Investors know that the expense side is looking much better for most corporations, but equity prices are becoming pricier without larger increases in the revenue side of the income statement. Therefore, investors are going back to basics and focusing on the drivers of corporate earnings.
What to look out for
Most companies will be reporting their third quarter performance over the months of October and November. Aside from reviewing the financial performance of the stocks you own, it is recommended to also follow the performance of stocks in certain industries.
While we are still in the early phase of the economic recovery, it is best to focus on reviewing the performance of stocks within certain sectors and industries.
Some industries may give you a better glimpse of what is going on in the economy overall.
Whereas other companies and industries may not be giving very good insight to how the economy is recovering as a whole.
Sectors to watch and why
Most portfolio managers tend to watch how financial companies perform. Typically they benefit from a backdrop of low interest rates. Increased mergers, acquisitions, and underwriting is a sign of greater economic expansion and reflects signs of economic improvement which tends to lead the market’s advance.
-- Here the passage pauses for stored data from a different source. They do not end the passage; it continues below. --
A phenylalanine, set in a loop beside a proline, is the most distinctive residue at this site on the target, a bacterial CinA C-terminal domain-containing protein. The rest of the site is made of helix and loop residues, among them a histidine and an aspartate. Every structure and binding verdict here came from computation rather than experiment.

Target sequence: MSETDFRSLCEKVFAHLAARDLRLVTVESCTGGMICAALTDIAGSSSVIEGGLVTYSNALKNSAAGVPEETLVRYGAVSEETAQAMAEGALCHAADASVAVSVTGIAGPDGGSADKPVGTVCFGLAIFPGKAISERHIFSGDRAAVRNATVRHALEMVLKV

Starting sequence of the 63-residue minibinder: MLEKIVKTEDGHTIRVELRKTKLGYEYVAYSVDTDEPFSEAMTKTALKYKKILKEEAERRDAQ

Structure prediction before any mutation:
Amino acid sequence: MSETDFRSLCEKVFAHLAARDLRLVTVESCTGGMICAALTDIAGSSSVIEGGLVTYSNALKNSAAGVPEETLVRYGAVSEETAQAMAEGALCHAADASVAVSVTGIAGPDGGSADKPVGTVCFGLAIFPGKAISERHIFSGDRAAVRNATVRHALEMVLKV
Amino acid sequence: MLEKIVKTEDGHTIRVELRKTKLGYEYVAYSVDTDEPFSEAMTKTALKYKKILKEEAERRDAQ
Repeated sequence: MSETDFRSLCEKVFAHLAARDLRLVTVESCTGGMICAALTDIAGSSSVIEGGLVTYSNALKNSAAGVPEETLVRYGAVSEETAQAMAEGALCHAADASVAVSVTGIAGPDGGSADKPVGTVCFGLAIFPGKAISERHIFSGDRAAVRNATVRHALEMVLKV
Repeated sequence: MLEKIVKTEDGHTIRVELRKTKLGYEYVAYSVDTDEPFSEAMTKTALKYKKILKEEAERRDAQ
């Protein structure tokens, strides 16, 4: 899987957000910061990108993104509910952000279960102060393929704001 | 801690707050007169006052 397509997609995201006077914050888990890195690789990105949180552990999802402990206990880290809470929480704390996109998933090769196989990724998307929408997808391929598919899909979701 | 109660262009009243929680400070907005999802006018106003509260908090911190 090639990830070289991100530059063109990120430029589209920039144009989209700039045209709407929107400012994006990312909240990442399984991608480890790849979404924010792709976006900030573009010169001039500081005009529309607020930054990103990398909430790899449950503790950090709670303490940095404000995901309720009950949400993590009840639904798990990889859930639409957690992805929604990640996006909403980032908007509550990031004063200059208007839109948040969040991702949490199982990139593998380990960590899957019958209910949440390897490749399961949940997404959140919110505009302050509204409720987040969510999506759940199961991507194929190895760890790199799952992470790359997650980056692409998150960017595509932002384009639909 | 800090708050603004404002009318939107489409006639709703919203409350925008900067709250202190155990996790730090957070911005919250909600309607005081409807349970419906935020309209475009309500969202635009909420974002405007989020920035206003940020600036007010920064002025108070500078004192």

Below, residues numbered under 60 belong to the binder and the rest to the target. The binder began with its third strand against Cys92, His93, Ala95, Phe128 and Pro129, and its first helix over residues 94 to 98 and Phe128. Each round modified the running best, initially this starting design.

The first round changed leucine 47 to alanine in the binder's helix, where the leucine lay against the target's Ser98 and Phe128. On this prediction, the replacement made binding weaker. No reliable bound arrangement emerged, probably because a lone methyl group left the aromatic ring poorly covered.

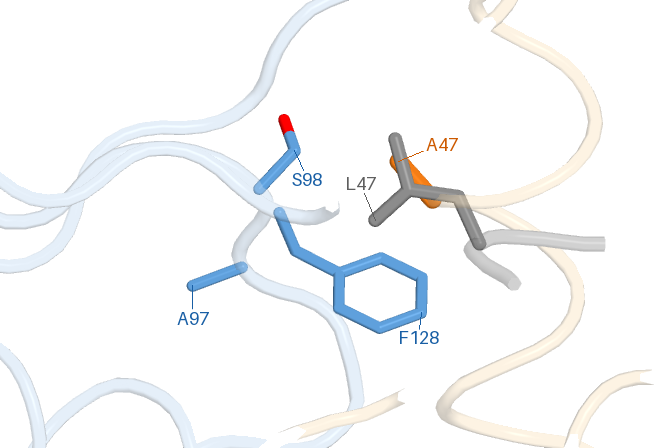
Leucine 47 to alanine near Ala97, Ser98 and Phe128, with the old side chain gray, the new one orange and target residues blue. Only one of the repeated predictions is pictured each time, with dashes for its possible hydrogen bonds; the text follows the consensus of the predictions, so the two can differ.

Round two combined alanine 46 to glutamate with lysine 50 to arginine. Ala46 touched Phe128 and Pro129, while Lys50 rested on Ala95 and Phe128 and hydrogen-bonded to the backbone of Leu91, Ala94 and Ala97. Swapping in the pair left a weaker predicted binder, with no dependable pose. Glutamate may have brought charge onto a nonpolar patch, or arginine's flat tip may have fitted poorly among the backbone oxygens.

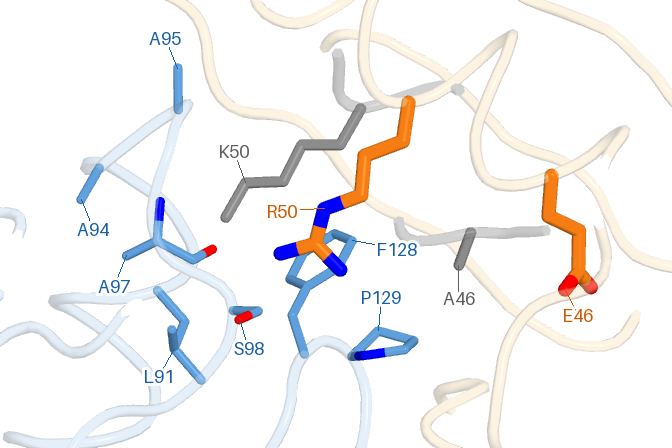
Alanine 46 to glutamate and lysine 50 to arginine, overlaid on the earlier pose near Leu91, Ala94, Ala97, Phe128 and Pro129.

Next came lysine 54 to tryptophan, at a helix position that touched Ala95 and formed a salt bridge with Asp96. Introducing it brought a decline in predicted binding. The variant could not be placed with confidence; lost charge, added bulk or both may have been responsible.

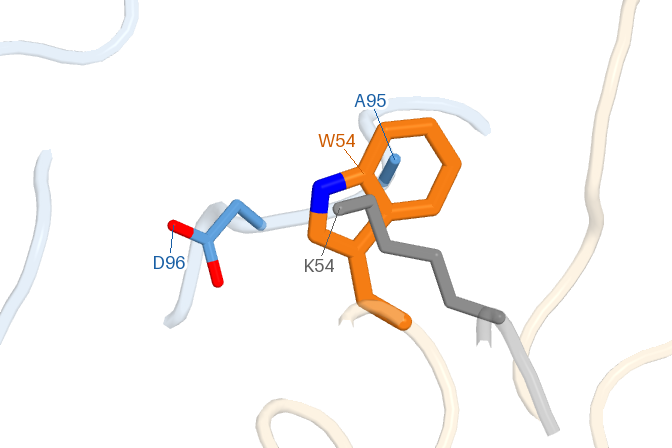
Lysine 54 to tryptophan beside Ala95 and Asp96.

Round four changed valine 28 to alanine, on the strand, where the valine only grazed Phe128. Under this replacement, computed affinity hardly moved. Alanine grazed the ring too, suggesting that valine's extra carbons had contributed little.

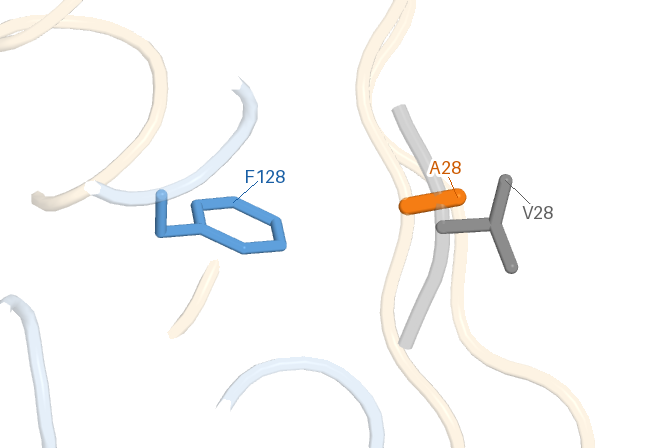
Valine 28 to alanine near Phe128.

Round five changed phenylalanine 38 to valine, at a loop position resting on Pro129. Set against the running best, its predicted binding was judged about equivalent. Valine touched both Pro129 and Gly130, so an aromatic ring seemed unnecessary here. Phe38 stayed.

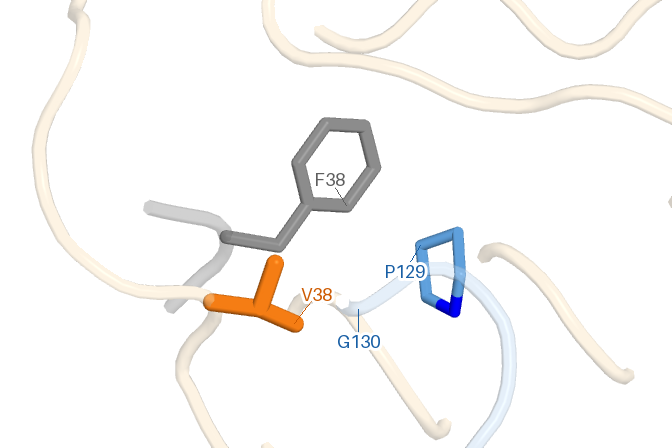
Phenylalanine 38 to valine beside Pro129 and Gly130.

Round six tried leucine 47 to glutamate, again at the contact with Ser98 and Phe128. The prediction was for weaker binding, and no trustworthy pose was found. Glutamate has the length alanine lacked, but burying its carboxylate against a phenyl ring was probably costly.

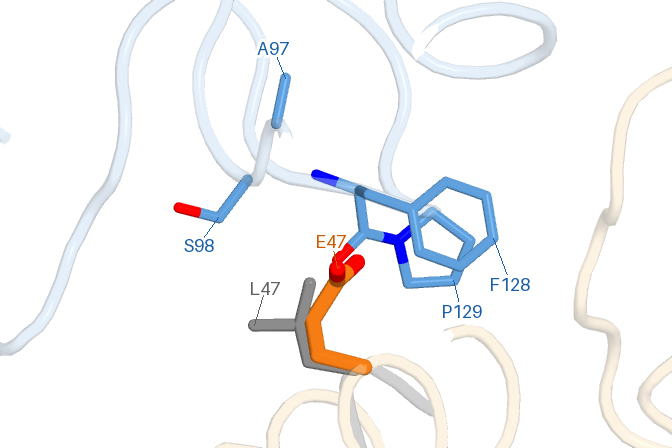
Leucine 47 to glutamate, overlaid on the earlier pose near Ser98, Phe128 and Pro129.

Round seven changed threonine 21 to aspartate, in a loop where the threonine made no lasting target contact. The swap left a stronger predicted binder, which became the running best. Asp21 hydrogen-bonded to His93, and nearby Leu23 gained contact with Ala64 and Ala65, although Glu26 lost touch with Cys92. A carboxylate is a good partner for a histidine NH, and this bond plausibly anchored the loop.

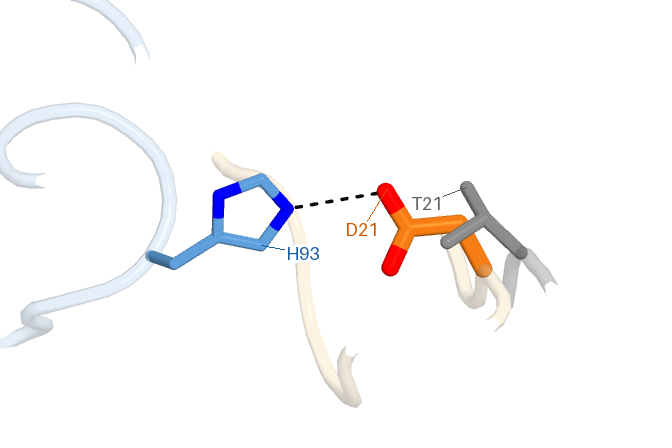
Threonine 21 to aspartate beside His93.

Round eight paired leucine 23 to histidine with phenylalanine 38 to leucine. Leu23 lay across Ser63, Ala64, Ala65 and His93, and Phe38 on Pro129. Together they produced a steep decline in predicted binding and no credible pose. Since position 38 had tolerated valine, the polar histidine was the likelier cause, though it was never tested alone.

Consumer discretionary sector companies also show improvements in their income statement when the economy is starting to expand.
It is also a good indicator of market sentiment. As individuals feel more comfortable they tend to purchase more discretionary items such as jewellery, handbags, watches and more expensive items such as cars and houses. Cars and houses are very large purchases that individuals need to feel very comfortable with their personal finances to make and can be a great sign that the economic recovery is here to stay.
The industrials sector includes some industries, such as air freight, trucking and rail transportation, where demand escalates rapidly in the very early stages of recovery, with the best performance typically coming during the several months after the economy emerges from recession.
Sectors to watch next
Next year it would be wise to also start to monitor industries and companies that tend to do better further in the economic cycle. The peak in demand for their products or services tends to not be as great until the expansion has become more firmly well-established. These sectors typically would be energy, materials and certain industrials.
Some industrials, such as heavy equipment and engineering and construction services, tends to pick up during this phase because it takes some time for companies to feel confident and profitable enough to initiate spending on large-scale infrastructure projects. Likewise, such longer-term projects also create more demand for energy commodities and other raw materials, such as copper, aluminium and steel.
Disclaimer: The views expressed are the opinions of the writer and whilst believed reliable may differ from the views of Butterfield Bank (Cayman) Limited. The Bank accepts no liability for errors or actions taken on the basis of this information.